KPF finds planets using the radial velocity method, which means it observes the ‘wobble’ of a star as it is tugged gravitationally by any planets that might be orbiting it. This method is especially useful for determining a planet’s mass with accuracy: the larger the mass, the bigger the wobble. Other planet-finding missions, like the Kepler Space Telescope, observe planets using the transit method. They watch the light from a star grow dimmer as a planet passes in front of it. The transit method gives accurate information about a planet’s diameter. If you want to know a planet’s density, you’ll need to know both measurements (diameter and mass). For this reason, KPF will be used to compare notes with Kepler data and other transit telescopes. Together, the transit method and the radial velocity method paint a fuller picture of the composition and conditions of distant exoplanets, which they could not do alone.

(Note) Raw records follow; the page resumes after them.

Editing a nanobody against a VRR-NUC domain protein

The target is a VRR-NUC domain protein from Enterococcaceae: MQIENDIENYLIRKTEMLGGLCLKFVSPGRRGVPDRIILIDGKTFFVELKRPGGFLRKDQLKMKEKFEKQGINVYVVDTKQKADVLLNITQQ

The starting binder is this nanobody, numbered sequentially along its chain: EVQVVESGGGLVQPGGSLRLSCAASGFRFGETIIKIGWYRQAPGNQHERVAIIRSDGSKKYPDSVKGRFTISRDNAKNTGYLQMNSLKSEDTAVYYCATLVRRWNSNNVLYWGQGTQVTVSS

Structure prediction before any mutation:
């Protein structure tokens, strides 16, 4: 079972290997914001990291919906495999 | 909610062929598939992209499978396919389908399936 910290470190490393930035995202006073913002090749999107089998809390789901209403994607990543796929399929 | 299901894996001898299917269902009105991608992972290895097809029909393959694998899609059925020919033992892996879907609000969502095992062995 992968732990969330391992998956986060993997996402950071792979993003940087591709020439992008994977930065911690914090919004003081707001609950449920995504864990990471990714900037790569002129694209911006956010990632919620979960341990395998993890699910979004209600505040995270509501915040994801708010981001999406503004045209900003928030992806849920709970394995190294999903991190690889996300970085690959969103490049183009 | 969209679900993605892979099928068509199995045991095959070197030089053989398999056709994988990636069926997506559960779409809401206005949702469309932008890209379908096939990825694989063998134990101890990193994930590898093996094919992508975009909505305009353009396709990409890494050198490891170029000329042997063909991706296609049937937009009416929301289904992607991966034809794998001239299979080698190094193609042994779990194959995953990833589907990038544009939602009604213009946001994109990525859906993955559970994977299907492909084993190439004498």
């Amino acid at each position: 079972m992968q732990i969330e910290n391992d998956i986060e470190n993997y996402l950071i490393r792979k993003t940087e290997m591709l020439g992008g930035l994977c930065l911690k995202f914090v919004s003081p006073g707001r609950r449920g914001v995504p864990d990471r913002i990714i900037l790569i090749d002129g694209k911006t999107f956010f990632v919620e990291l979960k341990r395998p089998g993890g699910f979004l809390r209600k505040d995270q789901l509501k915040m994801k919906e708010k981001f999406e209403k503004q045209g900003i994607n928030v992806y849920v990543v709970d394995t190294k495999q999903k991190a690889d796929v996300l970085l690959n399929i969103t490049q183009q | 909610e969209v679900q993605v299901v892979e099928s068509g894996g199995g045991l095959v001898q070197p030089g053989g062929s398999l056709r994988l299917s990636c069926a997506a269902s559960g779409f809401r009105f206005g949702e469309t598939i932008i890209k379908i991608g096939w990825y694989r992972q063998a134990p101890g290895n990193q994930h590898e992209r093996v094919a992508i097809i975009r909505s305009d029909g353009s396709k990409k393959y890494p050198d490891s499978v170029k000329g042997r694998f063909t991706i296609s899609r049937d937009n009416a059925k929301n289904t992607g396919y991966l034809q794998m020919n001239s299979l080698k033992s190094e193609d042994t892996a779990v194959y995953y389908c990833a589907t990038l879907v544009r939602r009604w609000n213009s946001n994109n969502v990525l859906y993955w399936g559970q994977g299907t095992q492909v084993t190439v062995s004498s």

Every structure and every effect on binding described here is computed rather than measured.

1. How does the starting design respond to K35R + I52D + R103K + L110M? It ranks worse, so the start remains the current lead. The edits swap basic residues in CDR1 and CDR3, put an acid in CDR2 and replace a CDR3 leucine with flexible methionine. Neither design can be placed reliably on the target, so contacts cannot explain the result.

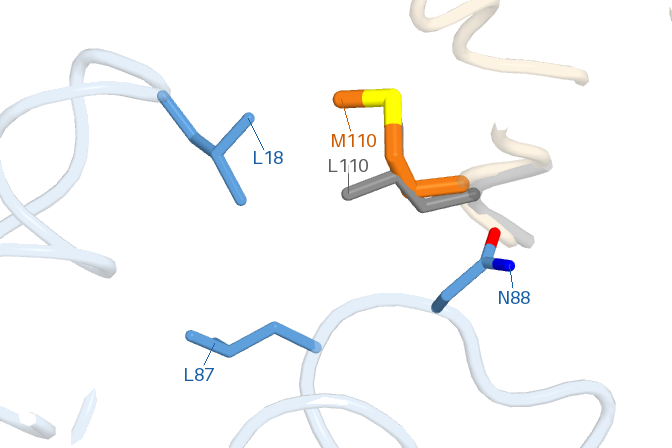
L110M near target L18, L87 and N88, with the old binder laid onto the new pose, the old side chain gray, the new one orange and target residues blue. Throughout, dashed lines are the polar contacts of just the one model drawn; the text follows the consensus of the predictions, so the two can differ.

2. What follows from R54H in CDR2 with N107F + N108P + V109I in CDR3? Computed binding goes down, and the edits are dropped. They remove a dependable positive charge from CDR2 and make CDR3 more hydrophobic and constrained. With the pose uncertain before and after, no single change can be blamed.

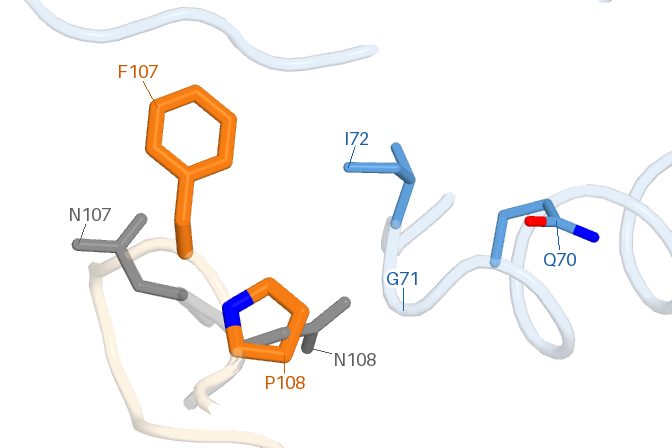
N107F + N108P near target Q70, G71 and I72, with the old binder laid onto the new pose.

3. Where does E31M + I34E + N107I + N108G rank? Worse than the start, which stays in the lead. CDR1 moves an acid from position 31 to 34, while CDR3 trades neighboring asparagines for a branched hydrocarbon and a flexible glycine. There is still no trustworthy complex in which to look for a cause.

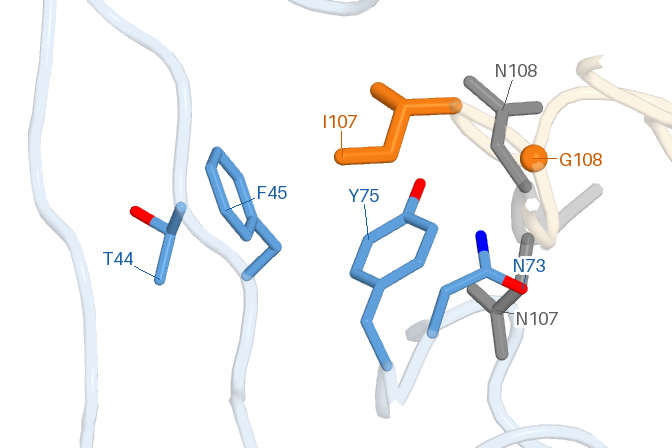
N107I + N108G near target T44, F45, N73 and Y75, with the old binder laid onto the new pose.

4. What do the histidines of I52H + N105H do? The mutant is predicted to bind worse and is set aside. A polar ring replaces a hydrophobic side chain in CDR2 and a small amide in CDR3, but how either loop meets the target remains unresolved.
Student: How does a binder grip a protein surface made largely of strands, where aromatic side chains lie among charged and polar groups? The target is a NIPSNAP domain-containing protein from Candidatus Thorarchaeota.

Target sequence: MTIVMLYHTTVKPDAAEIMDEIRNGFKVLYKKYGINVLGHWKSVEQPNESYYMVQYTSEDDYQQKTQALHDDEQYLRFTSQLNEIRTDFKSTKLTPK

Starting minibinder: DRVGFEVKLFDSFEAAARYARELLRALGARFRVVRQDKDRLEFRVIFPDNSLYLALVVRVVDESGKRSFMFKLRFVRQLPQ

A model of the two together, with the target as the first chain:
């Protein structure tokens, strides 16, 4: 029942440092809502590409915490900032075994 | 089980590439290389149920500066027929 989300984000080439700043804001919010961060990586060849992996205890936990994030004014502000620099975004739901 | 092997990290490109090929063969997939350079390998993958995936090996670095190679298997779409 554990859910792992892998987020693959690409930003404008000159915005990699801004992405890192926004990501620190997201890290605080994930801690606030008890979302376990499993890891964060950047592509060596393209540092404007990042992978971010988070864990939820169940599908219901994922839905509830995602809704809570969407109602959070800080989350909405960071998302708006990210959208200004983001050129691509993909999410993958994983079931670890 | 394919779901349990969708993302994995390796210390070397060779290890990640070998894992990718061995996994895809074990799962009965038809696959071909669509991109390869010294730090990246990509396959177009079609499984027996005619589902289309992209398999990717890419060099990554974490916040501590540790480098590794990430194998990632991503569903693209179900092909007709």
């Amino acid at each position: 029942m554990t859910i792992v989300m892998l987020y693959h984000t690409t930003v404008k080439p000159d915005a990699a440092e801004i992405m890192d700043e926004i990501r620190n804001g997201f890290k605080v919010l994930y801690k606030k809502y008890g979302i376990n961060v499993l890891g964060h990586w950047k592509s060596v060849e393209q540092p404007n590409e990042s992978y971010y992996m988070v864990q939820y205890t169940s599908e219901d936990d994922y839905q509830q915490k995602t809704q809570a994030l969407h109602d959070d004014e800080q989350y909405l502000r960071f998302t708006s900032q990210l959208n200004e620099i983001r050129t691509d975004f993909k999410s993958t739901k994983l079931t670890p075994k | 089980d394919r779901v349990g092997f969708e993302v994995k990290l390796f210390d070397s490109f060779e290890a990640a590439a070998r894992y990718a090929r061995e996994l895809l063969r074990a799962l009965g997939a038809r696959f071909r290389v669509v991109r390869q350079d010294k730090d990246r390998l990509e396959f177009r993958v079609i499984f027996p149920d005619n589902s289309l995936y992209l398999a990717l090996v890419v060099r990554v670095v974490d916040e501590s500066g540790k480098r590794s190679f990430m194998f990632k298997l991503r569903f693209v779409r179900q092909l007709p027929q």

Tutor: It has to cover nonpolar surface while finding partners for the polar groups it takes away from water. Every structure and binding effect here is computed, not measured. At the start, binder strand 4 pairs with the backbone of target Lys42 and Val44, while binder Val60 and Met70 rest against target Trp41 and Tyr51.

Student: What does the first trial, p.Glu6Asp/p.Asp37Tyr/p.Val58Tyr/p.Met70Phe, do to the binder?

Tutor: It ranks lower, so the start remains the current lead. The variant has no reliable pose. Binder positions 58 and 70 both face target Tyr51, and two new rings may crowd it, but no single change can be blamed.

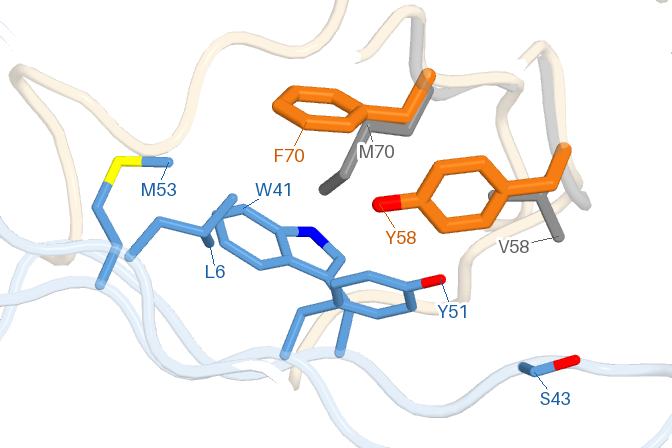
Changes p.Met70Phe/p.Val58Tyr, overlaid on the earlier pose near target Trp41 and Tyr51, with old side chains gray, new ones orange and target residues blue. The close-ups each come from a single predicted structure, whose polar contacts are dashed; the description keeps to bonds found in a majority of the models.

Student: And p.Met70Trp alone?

KPF hopes to find new planets too, especially smaller, rocky worlds orbiting close to their stars. It is more sensitive than the Keck Observatory’s previous planter finder (the High-Resolution Echelle Spectrometer, or HIRES), aided in part by the use of a ceramic-glass hybrid material called Zerodur for its base and optical components. The material doesn’t expand or contract with temperature changes, meaning there are fewer false signals picked up by KPF. While HIRES could detect the wobble of a star at a speed of 200 centimeters per second, KPF can do so at 30 centimeters per second. As Andrew Howard, KPF’s principal investigator puts it, “We’re measuring a motion that is slower than a human walking. And the stars are light-years away and 100 times larger than the entire Earth.” It’s an impressive feat.

Spectrum of the star HD 164922 taken with the Keck Planet Finder during its first night of operation. Credit: Guðmundur Stefánsson and the KPF team.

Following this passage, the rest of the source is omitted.